- _Work instructions_
Restate exactly the lines below, from the one containing "The first candidate" through the final line, and leave out the pictures.

- _Extracted information_
*****

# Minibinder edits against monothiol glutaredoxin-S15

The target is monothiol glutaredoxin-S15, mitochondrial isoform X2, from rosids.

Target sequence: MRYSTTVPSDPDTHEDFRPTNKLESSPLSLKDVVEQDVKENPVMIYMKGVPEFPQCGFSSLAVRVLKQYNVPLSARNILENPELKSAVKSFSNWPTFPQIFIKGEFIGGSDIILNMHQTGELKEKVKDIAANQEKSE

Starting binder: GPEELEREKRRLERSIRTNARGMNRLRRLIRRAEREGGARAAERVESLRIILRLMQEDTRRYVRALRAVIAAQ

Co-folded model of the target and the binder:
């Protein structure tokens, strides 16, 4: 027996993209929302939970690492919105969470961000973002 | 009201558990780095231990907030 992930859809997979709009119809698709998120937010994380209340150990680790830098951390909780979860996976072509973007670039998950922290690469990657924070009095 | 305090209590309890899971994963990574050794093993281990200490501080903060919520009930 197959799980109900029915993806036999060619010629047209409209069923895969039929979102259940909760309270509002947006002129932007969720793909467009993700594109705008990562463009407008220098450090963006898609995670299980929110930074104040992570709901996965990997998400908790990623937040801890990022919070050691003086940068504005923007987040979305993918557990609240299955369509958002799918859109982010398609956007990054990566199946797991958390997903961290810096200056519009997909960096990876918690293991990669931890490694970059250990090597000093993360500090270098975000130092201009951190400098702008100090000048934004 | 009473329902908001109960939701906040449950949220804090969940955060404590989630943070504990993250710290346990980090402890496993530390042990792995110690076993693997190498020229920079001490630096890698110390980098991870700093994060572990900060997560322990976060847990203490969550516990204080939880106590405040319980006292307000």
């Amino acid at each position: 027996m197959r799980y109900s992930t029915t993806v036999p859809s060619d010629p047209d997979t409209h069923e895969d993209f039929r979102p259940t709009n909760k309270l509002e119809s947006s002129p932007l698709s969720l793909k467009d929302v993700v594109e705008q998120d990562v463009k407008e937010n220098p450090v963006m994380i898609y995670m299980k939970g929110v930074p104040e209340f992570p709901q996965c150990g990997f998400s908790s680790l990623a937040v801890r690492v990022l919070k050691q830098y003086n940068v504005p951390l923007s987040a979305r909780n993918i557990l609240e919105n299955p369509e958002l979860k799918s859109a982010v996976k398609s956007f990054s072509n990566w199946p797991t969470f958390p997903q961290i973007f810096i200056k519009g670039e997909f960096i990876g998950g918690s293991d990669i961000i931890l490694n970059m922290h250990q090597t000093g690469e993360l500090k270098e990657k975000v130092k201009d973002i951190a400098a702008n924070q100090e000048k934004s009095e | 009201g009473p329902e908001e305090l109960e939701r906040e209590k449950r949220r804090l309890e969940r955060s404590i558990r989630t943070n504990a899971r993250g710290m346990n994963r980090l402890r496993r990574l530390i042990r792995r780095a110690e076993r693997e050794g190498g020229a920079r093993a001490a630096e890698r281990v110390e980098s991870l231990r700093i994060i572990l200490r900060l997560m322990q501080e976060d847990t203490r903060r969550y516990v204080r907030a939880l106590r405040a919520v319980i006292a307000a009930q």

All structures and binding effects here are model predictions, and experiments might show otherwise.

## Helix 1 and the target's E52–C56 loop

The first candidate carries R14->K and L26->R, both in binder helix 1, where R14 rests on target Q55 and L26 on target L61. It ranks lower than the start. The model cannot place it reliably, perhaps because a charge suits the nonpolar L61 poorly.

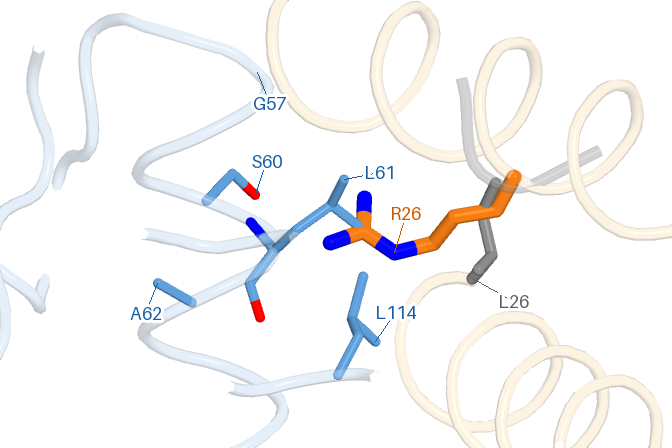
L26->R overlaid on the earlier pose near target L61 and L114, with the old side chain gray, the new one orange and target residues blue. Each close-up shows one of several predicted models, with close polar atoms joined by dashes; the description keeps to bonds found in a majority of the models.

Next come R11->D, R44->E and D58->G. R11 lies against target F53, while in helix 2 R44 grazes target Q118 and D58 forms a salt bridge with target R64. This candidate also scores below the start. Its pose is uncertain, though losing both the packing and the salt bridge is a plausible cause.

*****

- _Your response_
The first candidate carries R14->K and L26->R, both in binder helix 1, where R14 rests on target Q55 and L26 on target L61. It ranks lower than the start. The model cannot place it reliably, perhaps because a charge suits the nonpolar L61 poorly.

L26->R overlaid on the earlier pose near target L61 and L114, with the old side chain gray, the new one orange and target residues blue. Each close-up shows one of several predicted models, with close polar atoms joined by dashes; the description keeps to bonds found in a majority of the models.

Next come R11->D, R44->E and D58->G. R11 lies against target F53, while in helix 2 R44 grazes target Q118 and D58 forms a salt bridge with target R64. This candidate also scores below the start. Its pose is uncertain, though losing both the packing and the salt bridge is a plausible cause.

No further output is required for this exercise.